Page 2 of Low Chicago


  One of his attendants was an immense man, larger than even Khan or Meathooks, bald as an egg, and fat. “Let me help, little boy,” he said in a breathy, weirdly accented voice.

  Nighthawk frowned, focusing on him for the first time. He was the spitting image of Tor Johnson, the professional wrestler turned actor—if you wanted to be kind about his thespian abilities. Nighthawk recalled memories of the adventure he’d shared with Fortune all those years ago. Fortune’s companion at the time had been Mr. Nobody, who had a habit of taking on the appearance of old-time movie stars—like Tor Johnson. Or, Donald Meek.

  But if Mr. Nobody was with John Fortune as Tor Johnson, then, who …

  Nighthawk glanced at Meek, who was standing by his side. The little man returned Nighthawk’s gaze with bland innocence.

  Tor Johnson or Mr. Nobody or whoever he was turned the latch on the window and pulled up the lower pane. The sound of the street many stories below wafted into room, as did a warm nighttime breeze. “Is that what you wanted, little boy?” the big bodyguard wheezed, and Timmy, looking out into the night, nodded.

  Everyone waited expectantly, and a moment later a pigeon flew into the room. It circled Tor Johnson as if he were an atoll in the ocean and the bird was seeking refuge after a long flight, and then landed on the round crown of Johnson’s bald head, cooing contentedly.

  Dagmar—or was it Hildy?—broke into a giggle. “It looks like it’s hatching an egg,” she said, as Johnson almost went cross-eyed trying to gaze up at the bird.

  The bird flapped away after a moment and sought out Fortune’s second bodyguard, landing on her shoulder. She—the bodyguard—craned her neck and looked uncertainly at it.

  “Kiss the pretty lady,” Timmy said.

  Nighthawk was a little worried about this one. All he was able to discover about the young Asian woman with the long braided hair was her name, Kavitha Kandiah. Nighthawk had been observing her as she’d been moving about the room, getting a drink for Fortune, placing a dish of candies by Johnson’s elbow on the table. She moved with a fluid grace that spelled martial artist or dancer. As an unknown factor, Nighthawk thought, she’d bear watching. The problem was, so would almost everyone in the room.

  The pigeon reached forward to peck at her cheek, and she leaned backwards in her seat.

  “We call him Birdbrain,” Flowers chortled. “Because he can control the minds of birds—one at a time, that is.”

  As a longtime baseball fan, Nighthawk had already detested Charlie Flowers. Now, interacting with him personally for the first time, he really loathed him.

  The bird flew up from Kandiah’s shoulder, circled the table, and landed in front of Galante, where it proceeded to spread its wings and do sort of a bobbing and hopping dance in front of Galante’s pile of chips.

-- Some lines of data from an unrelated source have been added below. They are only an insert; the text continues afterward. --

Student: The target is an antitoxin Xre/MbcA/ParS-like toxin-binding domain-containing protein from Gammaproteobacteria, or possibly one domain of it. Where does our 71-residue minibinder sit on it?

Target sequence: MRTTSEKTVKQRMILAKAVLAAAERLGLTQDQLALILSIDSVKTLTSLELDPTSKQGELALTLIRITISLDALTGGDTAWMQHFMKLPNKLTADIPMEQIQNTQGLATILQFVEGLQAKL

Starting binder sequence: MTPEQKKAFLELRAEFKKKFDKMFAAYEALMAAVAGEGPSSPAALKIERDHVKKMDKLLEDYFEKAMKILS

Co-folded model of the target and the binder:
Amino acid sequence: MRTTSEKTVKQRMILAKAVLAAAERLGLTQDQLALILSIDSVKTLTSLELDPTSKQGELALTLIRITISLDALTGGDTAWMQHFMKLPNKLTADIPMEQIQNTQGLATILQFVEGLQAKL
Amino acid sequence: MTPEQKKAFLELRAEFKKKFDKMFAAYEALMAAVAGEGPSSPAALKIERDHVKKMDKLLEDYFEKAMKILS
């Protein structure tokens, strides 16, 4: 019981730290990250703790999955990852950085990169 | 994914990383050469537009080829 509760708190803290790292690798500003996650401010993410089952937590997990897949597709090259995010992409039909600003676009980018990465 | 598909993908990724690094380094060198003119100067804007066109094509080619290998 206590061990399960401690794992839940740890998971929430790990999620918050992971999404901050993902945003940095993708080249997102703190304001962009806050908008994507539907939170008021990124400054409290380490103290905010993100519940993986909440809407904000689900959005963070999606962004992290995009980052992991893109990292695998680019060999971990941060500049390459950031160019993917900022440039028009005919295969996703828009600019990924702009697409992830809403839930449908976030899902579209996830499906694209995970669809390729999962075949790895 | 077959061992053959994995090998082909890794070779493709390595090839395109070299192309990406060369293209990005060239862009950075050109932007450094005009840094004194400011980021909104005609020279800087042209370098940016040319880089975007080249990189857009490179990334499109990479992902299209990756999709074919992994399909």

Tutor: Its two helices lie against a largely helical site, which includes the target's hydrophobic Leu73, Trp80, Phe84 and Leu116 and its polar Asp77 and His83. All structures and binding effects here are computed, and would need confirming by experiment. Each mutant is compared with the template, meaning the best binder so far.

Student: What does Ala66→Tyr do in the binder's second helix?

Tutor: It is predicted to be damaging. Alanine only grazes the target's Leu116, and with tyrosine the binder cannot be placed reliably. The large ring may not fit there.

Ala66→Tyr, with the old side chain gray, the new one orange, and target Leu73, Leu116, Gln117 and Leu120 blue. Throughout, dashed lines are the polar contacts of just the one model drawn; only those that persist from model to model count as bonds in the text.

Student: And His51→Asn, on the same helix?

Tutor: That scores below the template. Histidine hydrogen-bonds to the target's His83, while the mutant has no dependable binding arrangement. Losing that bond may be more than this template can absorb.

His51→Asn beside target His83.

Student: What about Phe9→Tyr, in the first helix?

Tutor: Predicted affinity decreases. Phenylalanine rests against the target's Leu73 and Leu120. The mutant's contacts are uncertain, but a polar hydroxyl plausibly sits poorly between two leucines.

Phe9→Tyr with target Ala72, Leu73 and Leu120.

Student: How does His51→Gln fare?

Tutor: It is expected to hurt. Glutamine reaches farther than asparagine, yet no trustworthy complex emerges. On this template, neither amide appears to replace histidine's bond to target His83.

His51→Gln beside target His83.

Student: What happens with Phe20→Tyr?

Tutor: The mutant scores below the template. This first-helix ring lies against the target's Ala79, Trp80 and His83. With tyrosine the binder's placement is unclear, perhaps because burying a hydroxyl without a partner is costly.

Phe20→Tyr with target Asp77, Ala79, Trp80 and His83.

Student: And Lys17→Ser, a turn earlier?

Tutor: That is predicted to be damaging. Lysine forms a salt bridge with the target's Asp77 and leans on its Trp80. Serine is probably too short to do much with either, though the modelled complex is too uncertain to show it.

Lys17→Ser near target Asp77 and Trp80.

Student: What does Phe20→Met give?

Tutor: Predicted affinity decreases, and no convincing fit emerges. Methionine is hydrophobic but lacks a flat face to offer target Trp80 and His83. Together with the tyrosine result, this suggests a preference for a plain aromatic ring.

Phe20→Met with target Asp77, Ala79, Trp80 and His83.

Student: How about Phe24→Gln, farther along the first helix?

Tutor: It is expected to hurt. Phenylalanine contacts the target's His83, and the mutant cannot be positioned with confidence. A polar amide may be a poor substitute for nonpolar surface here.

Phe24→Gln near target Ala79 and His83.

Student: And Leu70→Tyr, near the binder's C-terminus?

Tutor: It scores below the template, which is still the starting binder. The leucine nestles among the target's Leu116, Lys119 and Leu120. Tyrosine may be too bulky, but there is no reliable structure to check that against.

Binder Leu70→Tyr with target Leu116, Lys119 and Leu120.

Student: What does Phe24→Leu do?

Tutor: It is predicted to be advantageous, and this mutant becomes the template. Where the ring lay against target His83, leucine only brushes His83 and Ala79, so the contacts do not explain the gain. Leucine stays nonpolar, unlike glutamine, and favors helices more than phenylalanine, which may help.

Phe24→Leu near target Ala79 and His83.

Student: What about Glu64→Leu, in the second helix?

  Galante had a look of intense dislike on his face. “Disgusting thing,” he said. “Rat with wings.”

  Next to Nighthawk, Meek made a gesture with his right hand. A spectrum of light, like a rainbow, arced from his palm, striking the bird in mid-hop. The pigeon vanished.

  Nighthawk looked at Meek with new interest in his eyes, as did everyone else in the room.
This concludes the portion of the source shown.